De manera que a partir de Kant es que no es necesario distinguir entre existencia y apariencia sino emprender una “ontología del fenómeno” cuyo “fantasma” oculto finalmente desaparecerá a fin de permitir la emergencia por un lado de una teoría del objeto que da cuenta de una ontología formal y, por el otro lado, de una ontología del ser, de lo que se encuentra por debajo de las relaciones entre objetos para fundarlos (la voluntad, la vida o el Ser). Las filosofías posteriores a Kant, en particular el pensamiento de Nietzsche será el nombre clave para profundizar la práctica del discurso filosófico como un diagnóstico del presente. Es entre Kant y Nietzsche que Foucault encuentra la fuga de la antropología y del humanismo mostrando los límites de los universales y anticipando su pertenencia a una Ilustración anti-humanista.

 

Consideraciones finales

La exploración de una ontología del presente por parte de Foucault no sería posible si no fuera por la lectura que el filósofo francés realiza de Kant desde sus obras tempranas, algo que resulta cada vez más notorio en sus trabajos de la década de 1960 y que luego retoma a fines de la década de 1970 y comienzos de 1980 desde una mirada centrada en la relación entre el gobierno y la verdad cuando nuestro autor apele a la Ilustración kantiana para leer también a los antiguos (Platón y los cínicos) como manera de mostrarnos la convergencia entre el pensar sin tutelas, saliendo de la minoría de edad, de modo autónomo, y la parresía, el hablar franco del filósofo, el coraje de la verdad frente al poder.
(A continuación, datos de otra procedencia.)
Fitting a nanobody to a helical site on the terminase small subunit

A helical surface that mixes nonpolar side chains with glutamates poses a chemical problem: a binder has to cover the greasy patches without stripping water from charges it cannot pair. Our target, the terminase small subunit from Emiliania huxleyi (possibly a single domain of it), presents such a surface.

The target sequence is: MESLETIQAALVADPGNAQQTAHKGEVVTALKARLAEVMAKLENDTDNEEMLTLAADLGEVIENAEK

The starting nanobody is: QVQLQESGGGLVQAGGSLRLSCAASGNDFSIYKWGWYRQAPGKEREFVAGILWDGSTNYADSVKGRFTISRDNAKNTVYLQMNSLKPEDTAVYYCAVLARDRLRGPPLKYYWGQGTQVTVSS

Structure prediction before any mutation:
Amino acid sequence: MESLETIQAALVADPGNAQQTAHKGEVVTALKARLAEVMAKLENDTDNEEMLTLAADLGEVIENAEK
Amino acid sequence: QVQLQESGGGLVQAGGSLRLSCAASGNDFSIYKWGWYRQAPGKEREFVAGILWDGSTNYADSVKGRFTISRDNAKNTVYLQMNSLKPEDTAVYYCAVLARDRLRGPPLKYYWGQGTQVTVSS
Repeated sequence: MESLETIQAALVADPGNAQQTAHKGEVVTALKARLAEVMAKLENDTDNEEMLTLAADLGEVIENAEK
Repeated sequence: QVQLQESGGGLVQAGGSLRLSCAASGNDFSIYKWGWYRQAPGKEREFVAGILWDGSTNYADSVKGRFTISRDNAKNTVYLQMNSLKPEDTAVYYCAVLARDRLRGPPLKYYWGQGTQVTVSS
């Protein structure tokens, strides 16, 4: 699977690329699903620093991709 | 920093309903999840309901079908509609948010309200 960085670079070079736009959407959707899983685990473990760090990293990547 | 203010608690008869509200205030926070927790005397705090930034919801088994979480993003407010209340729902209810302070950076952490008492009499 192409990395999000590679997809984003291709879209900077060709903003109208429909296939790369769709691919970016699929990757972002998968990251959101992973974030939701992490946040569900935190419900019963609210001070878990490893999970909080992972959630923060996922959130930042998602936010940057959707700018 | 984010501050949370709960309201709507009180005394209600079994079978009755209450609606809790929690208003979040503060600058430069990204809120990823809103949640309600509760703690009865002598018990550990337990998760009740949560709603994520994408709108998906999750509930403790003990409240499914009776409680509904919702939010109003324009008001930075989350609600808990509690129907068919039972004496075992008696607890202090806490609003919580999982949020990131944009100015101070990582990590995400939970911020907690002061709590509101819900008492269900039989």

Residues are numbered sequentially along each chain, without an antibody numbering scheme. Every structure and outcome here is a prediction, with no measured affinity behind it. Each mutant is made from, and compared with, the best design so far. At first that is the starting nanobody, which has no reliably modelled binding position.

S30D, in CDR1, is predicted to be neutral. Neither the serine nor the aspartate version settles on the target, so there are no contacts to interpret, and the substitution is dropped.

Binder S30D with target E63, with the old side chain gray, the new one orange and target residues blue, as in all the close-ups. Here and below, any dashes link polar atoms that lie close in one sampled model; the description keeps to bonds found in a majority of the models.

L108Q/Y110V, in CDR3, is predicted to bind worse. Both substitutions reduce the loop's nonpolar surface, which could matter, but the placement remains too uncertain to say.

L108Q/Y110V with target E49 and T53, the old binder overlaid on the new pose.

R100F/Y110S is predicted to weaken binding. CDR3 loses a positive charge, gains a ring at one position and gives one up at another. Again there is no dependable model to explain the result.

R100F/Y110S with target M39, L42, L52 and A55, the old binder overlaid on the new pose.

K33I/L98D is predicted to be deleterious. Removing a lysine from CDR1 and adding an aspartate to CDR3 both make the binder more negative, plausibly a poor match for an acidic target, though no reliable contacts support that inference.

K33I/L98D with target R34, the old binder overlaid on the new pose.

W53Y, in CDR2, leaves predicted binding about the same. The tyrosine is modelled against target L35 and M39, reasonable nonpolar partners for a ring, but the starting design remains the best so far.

Concluyendo, podríamos situar a Foucault en un linaje integrado por Diógenes, Kant y Nietzsche en el sentido que su práctica filosófica implica la constitución, ya visualizada tempranamente en el curso de 1954-1955, de una filosofía entendida como lucha y un ethos filosófico como acto de libertad radical, propia de un temperamento libertario e ilustrado al mismo tiempo, que hace que los conceptos esenciales de su pensamiento estén indeleblemente ligados a su espíritu crítico, no universalista, escéptico y anti-humanista.

 

Bibliografía:

  1. Castro, Edgardo, Diccionario Foucault. Temas, conceptos y autores, Siglo XXI Editores, Buenos Aires, 2018.
  2. Foucault, Michel, Obras esenciales, Paidós, Barcelona, 2010.
  3. Foucault, Michel, Una lectura de Kant. Introducción a la antropología en sentido pragmático, Siglo XXI Editores, Buenos Aires, 2009.
  4. Foucault, Michel, La cuestión antropológica. Una historia de la pregunta por el hombre. Curso de 1954-1955, Siglo XXI Editores, Buenos Aires, 2024.
  5. Foucault, Michel, El discurso filosófico. Siglo XXI Editores, Buenos Aires, 2025.

Notas

[1] Michel Foucault, Obras esenciales, ed. cit., p. 999.
[2] Michel Foucault, La cuestión antropológica, ed. cit., p. 264.
[3] Ibidem, p. 71.
[4] Ibidem, p. 73.
[5] Ibidem, p. 79.
[6] Michel Foucault, Una lectura de Kant, ed. cit., p. 77.
[7] Michel Foucault, El discurso filosófico, ed. cit., p. 114.